◆ **Try it**: Every entry must be repeated exactly in the answer.

-- Opening Marker --

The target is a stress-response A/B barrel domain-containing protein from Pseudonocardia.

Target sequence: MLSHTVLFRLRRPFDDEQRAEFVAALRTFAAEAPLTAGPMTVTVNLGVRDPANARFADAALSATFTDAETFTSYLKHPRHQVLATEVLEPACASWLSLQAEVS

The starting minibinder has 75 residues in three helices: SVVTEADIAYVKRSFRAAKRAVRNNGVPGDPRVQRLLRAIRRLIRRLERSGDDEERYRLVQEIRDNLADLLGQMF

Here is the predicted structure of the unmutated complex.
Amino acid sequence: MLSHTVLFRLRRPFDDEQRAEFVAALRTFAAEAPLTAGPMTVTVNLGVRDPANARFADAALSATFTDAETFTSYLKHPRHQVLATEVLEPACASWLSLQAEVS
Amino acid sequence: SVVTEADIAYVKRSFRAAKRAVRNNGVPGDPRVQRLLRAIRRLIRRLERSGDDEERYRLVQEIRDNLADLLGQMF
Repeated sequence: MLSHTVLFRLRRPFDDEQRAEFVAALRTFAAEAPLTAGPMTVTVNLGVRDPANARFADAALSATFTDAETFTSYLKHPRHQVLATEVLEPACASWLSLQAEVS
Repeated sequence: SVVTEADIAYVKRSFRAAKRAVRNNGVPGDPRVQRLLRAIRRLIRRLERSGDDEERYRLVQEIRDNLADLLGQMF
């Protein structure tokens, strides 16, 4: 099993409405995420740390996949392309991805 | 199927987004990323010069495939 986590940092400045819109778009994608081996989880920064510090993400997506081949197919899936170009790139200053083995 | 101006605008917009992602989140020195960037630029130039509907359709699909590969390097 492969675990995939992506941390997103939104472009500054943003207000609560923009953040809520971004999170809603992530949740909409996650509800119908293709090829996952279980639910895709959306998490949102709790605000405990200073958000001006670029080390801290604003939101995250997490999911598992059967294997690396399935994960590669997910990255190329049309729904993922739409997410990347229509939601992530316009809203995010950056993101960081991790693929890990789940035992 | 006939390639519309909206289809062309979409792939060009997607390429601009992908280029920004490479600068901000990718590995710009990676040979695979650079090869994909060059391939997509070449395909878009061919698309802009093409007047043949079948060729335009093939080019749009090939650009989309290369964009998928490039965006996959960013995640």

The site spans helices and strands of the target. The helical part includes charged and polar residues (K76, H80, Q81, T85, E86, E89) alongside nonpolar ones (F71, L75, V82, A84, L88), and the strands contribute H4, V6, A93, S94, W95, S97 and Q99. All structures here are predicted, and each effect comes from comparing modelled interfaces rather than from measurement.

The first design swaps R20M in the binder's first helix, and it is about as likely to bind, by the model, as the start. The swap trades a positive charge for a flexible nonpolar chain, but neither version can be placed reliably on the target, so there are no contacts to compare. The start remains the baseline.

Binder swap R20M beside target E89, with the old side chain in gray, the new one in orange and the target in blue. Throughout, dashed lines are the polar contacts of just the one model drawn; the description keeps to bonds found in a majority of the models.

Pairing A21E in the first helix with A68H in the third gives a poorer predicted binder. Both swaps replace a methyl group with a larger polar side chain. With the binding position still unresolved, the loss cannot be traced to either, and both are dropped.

-- Closing Marker --

◆ **Response box**:
The target is a stress-response A/B barrel domain-containing protein from Pseudonocardia.

Target sequence: MLSHTVLFRLRRPFDDEQRAEFVAALRTFAAEAPLTAGPMTVTVNLGVRDPANARFADAALSATFTDAETFTSYLKHPRHQVLATEVLEPACASWLSLQAEVS

The starting minibinder has 75 residues in three helices: SVVTEADIAYVKRSFRAAKRAVRNNGVPGDPRVQRLLRAIRRLIRRLERSGDDEERYRLVQEIRDNLADLLGQMF

Here is the predicted structure of the unmutated complex.
Amino acid sequence: MLSHTVLFRLRRPFDDEQRAEFVAALRTFAAEAPLTAGPMTVTVNLGVRDPANARFADAALSATFTDAETFTSYLKHPRHQVLATEVLEPACASWLSLQAEVS
Amino acid sequence: SVVTEADIAYVKRSFRAAKRAVRNNGVPGDPRVQRLLRAIRRLIRRLERSGDDEERYRLVQEIRDNLADLLGQMF
Repeated sequence: MLSHTVLFRLRRPFDDEQRAEFVAALRTFAAEAPLTAGPMTVTVNLGVRDPANARFADAALSATFTDAETFTSYLKHPRHQVLATEVLEPACASWLSLQAEVS
Repeated sequence: SVVTEADIAYVKRSFRAAKRAVRNNGVPGDPRVQRLLRAIRRLIRRLERSGDDEERYRLVQEIRDNLADLLGQMF
């Protein structure tokens, strides 16, 4: 099993409405995420740390996949392309991805 | 199927987004990323010069495939 986590940092400045819109778009994608081996989880920064510090993400997506081949197919899936170009790139200053083995 | 101006605008917009992602989140020195960037630029130039509907359709699909590969390097 492969675990995939992506941390997103939104472009500054943003207000609560923009953040809520971004999170809603992530949740909409996650509800119908293709090829996952279980639910895709959306998490949102709790605000405990200073958000001006670029080390801290604003939101995250997490999911598992059967294997690396399935994960590669997910990255190329049309729904993922739409997410990347229509939601992530316009809203995010950056993101960081991790693929890990789940035992 | 006939390639519309909206289809062309979409792939060009997607390429601009992908280029920004490479600068901000990718590995710009990676040979695979650079090869994909060059391939997509070449395909878009061919698309802009093409007047043949079948060729335009093939080019749009090939650009989309290369964009998928490039965006996959960013995640």

The site spans helices and strands of the target. The helical part includes charged and polar residues (K76, H80, Q81, T85, E86, E89) alongside nonpolar ones (F71, L75, V82, A84, L88), and the strands contribute H4, V6, A93, S94, W95, S97 and Q99. All structures here are predicted, and each effect comes from comparing modelled interfaces rather than from measurement.

The first design swaps R20M in the binder's first helix, and it is about as likely to bind, by the model, as the start. The swap trades a positive charge for a flexible nonpolar chain, but neither version can be placed reliably on the target, so there are no contacts to compare. The start remains the baseline.

Binder swap R20M beside target E89, with the old side chain in gray, the new one in orange and the target in blue. Throughout, dashed lines are the polar contacts of just the one model drawn; the description keeps to bonds found in a majority of the models.

Pairing A21E in the first helix with A68H in the third gives a poorer predicted binder. Both swaps replace a methyl group with a larger polar side chain. With the binding position still unresolved, the loss cannot be traced to either, and both are dropped.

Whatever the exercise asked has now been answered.